Sweeney Todd
27/12/07 14:34* What an artfully constructed little plot! It's like something out of Moliere; very much built on the classical model of comedy, with the young couple and the overbearing guardian who stands in the way, the interleaving of the A plot and B plot, and the way that everything fits together.
* This is a movie with all of its technique right on the surface. Like, one might recommend it to a freshman film student who wasn't quite grasping the concepts. I don't intend that as a negative thing, actually; there are so many movies that have almost nothing symbolic or thematic going on, and then on the other hand are the movies where I don't get it until I've seen them a couple of times.

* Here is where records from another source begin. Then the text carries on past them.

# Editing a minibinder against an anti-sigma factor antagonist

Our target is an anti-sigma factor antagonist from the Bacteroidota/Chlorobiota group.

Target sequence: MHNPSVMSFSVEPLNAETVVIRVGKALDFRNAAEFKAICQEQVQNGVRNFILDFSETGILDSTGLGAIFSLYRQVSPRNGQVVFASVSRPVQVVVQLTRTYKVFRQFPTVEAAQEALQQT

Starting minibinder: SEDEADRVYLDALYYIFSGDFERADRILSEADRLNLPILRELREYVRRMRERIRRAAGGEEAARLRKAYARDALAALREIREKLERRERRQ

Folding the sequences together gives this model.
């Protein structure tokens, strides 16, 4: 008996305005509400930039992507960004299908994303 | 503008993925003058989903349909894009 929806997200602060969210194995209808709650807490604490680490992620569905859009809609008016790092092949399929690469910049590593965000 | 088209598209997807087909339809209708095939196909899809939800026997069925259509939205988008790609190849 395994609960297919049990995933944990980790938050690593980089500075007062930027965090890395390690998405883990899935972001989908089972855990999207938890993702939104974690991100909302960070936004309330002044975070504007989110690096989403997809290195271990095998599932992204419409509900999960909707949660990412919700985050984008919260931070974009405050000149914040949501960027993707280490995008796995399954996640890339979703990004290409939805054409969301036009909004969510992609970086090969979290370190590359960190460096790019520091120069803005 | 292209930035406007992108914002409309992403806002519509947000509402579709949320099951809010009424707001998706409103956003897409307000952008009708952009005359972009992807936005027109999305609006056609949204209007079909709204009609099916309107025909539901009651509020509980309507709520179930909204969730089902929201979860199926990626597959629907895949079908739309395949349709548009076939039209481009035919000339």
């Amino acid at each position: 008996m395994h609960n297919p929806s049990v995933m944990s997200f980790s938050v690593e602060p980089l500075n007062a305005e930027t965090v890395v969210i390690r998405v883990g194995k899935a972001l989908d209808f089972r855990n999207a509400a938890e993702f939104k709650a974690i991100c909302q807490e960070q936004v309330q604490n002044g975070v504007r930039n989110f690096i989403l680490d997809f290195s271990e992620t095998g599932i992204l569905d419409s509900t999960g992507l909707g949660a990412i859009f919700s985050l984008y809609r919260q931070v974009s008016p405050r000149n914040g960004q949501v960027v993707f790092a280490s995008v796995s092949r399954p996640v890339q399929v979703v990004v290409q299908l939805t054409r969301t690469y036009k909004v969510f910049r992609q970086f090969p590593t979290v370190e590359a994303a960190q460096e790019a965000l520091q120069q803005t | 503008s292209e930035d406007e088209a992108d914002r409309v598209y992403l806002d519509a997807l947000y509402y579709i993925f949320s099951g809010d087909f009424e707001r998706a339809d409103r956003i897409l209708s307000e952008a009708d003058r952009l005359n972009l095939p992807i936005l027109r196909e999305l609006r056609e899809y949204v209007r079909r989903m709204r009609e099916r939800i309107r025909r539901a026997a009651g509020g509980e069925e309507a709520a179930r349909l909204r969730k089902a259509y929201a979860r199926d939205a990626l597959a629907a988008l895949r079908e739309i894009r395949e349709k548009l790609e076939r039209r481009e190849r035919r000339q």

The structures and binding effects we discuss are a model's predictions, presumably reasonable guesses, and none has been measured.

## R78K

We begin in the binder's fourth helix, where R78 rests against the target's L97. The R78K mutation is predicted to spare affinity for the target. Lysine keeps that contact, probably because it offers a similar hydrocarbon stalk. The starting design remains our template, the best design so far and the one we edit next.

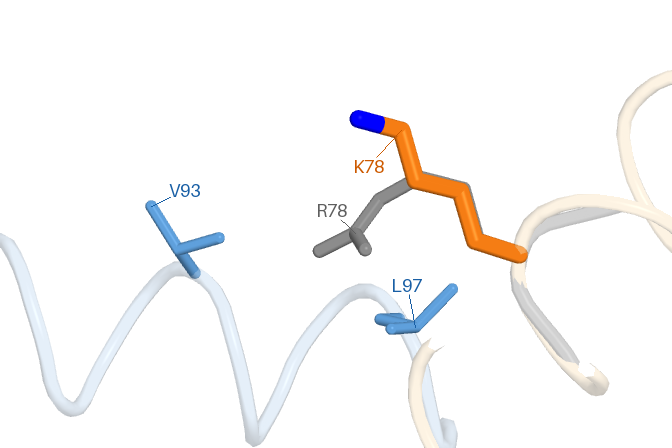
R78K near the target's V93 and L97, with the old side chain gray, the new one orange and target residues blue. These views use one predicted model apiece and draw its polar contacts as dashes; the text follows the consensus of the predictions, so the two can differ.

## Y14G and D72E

Here, the symbolic structure of the movie is obvious and clear and visible; Sweeney is already dead, at least in a figurative sense (of course, Todd=death), and the fact that he seems alive but is actually dead disrupts the order of the story--causing lots of people to die--until he does eventually die (note that this mirrors Lucy, who seems dead but is actually alive!) Johnny Depp's robotic and affectless performance is just right in that context.
* Nevertheless, I might like to see the play performed by people who can sing.
* The bloodshed made me more squeamish than I expected; I don't really watch horror movies at all, but Kill Bill didn't bother me... I'm still debating whether they really needed all that exsanguination.
(no subject)
27/12/07 22:13 (UTC)I thought Depp was a fantastic, sad, pitiable at times, Demon, with a gritty voice that added to Burton's thematic landscape. His akward romance was present, which I gleefully enjoyed :)
Sondheim's lyrics just dance, don't they? So funny and so fluid.